Needless shocks from heart devices can trigger extra health costs

A team led by a Stanford University School of Medicine researcher has discovered that shocks from implantable cardioverter defibrillators often trigger a cascade of health tests and interventions, even when the shocks they deliver are not needed.

A study describing the team’s findings was published online Feb. 14 in Circulation: Cardiovascular Quality and Outcomes. The lead author is Mintu Turakhia, MD, assistant professor of cardiovascular medicine at Stanford.

Each month, more than 10,000 people in the United States with heart conditions get ICD implants. The devices are designed to keep track of heart rate, delivering an electric shock to control life-threatening rapid rhythms, especially those that can cause sudden cardiac arrest. Sometimes, however, the devices can deliver shocks that are unnecessary. In either case, the patients are expected to see their doctors for an evaluation afterward.

The study analyzed data from patients who were implanted with ICDs between 2008 and 2010. The health care costs of dealing with shocks from ICDs ranged between about $1,300 and $20,000 per patient for outpatient and inpatient care, regardless of whether the shocks were necessary, the team reports.

Unnecessary shocks can occur if there is a problem with the defibrillator system itself — for example, if a wire breaks, resulting in electrical noise that the system mistakes for an abnormal heart rhythm, or if the implant responds to abnormal heart rhythms that it’s not meant to treat.

“Sometimes the defibrillator gets tricked, and it misinterprets what the rhythm is,” said Matthew Reynolds, MD, a study co-author and cardiac electrophysiologist at the Lahey Hospital and Medical Center in Massachusetts.

“You’re putting these in to do their job to save patients’ lives,” said Turakhia, who is also the senior director of research at the Stanford Center for Digital Health and a practicing cardiac electrophysiologist. “But we live in a bit of duality with implantable defibrillators.”

A cascade of health care use

Interested in trying to understand that contradiction, Turakhia and his colleagues began by tackling the challenge of linking implant data with electronic health records for 10,266 U.S. patients. The team took a freestanding data set of remote monitoring of ICDs and pacemakers and linked it to the patients’ clinical information, making it one of the first and largest such studies of its kind, Turakhia said.

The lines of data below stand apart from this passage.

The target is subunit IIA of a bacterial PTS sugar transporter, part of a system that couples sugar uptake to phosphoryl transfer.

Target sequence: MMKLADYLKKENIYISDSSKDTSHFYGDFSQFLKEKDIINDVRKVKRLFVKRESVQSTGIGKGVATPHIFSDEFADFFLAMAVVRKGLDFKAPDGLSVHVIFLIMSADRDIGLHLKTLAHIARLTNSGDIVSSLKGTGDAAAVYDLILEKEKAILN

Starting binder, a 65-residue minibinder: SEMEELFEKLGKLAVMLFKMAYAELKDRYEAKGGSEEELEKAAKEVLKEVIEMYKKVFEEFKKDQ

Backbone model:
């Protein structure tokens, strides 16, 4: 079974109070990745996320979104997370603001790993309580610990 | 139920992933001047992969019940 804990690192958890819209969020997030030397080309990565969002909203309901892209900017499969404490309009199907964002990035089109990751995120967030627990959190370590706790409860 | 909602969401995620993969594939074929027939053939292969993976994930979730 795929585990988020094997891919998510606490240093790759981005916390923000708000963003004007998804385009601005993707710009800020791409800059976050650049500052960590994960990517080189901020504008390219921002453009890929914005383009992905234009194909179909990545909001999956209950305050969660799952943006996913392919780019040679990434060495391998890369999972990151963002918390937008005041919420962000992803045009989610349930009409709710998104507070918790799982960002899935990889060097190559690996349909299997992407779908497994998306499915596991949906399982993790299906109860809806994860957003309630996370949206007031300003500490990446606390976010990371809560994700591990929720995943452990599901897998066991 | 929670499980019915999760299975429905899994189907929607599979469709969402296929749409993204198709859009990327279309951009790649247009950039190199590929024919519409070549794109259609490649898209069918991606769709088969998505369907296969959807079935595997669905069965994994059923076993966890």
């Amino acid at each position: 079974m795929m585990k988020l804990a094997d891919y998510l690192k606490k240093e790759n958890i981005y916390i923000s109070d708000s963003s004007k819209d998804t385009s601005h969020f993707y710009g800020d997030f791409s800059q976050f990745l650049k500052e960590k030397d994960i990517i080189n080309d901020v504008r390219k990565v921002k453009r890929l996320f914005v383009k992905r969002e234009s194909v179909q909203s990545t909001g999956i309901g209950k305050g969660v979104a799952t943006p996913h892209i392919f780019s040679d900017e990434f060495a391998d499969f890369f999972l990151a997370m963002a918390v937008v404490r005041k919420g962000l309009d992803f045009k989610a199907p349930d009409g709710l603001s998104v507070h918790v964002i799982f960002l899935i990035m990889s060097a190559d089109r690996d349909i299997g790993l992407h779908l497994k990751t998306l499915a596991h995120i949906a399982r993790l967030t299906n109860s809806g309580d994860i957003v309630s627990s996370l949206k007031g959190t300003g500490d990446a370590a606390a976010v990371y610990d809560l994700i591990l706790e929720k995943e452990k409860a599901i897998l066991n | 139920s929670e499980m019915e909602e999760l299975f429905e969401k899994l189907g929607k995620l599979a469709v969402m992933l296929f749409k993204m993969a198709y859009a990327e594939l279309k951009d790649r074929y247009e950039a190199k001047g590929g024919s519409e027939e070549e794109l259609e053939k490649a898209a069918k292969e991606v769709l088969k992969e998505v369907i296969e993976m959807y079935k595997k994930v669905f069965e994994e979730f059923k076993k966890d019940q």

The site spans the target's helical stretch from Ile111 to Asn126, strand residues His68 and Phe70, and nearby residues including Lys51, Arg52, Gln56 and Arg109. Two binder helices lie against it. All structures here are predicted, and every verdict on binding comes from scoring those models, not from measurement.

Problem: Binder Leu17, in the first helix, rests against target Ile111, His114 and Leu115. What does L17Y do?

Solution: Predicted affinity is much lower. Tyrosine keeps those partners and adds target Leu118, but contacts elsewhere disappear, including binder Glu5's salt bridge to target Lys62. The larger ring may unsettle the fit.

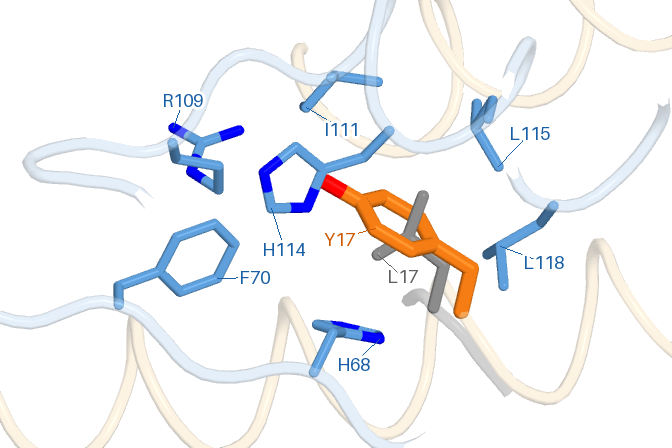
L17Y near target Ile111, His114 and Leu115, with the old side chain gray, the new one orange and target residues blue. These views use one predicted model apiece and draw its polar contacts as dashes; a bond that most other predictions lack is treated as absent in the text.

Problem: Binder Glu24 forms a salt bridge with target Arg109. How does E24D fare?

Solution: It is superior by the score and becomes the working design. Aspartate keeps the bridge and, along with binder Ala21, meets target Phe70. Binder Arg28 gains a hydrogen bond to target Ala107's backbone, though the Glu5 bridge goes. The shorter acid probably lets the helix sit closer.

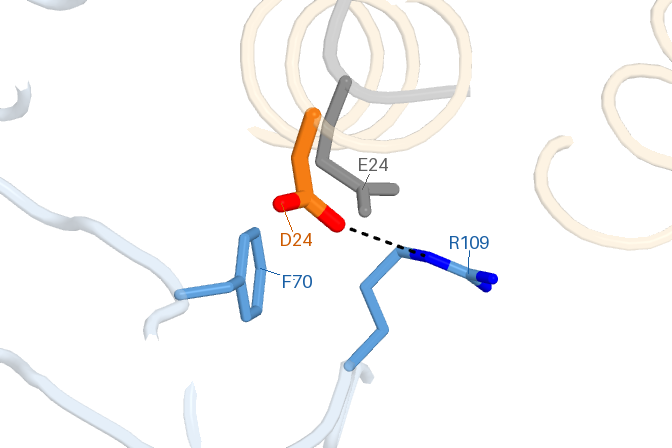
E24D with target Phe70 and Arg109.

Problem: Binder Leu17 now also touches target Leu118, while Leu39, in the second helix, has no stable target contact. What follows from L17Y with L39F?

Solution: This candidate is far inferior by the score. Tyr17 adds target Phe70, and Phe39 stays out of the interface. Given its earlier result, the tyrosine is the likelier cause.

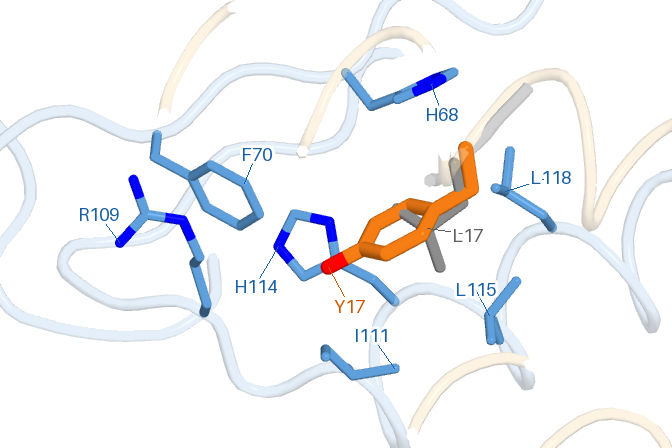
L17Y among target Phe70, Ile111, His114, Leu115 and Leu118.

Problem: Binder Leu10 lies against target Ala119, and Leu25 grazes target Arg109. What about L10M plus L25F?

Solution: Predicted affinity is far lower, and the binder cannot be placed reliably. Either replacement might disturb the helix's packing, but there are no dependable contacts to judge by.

“That’s one of the big innovations here, especially as we start thinking about big data and precision health,” Turakhia said. “Linking data across multiple domains — indirectly and without patient identifiers — is the wave of the future to understand disease, care and outcomes.”

In the linked data, the team picked 963 patients who had received an ICD shock more than once. They found that over one-third of administered shocks were inappropriate and nearly half the patients who experienced a shock received some form of health care related to it.

But researchers were surprised to find that patients who got a shock were hospitalized one out of seven times. Patients often had to go through procedures like stress tests, cardiac catheterization and echocardiography. “It didn’t really matter why the shock occurred,” Turakhia said. “The very fact that any shock happened at all triggered all that stuff happening to the patient.”

That’s one of the big innovations here, especially as we start thinking about big data and precision health.

These findings indicate that reprogramming the devices so they are smarter and more selective about when to send shocks may help further reduce health care expenditures. At the same time, patients do better if doctors program the ICDs to shock less, or more conservatively, previous studies suggest. “Fortunately, the industry has made many advancements in this area,” Turakhia said. “Even older-generation devices can be programmed to be smarter. The quality of care is no longer just an issue of whether an ICD was implanted in appropriate patients but also whether it was programmed in the best way possible.”

The study was done in patients with ICDs implanted between 2008 and 2010, but because arrhythmia treatment practices have changed since that time, including more recent data might have affected the results of the study, Reynolds said. Further, he said it would be interesting to analyze this in a wider cohort of patients, because patients in the present study were all using defibrillators from a single manufacturer, Medtronic Inc.

Looking ahead, Turakhia hopes to use data from remote monitoring devices like defibrillators, as well as insurance claims and electronic health records and even smartphone, genetic and environmental data to take a precision health approach to predicting patient health.

“Right now, we’re using very limited data relative to what’s out there,” he said. But by linking all of that data together, it may be possible to predict, for example, the risk of stroke in patients with certain types of arrhythmia, like atrial fibrillation. In addition, with that data, doctors could potentially predict the chance of someone getting admitted to the hospital with heart failure or the prospect of a patient getting a shock over the next month or so. And having that foreknowledge could help doctors intervene with drugs to better manage risks and save lives, Turakhia said.

Researchers at Hartford Hospital and Medtronic are also co-authors.

Turakhia is a consultant to Medtronic and St. Jude Medical Inc. and has received honoraria for speaking for St. Jude Medical; Reynolds is a consultant to Medtronic.

The research was funded by Medtronic.

Stanford’s Department of Medicine also supported the work.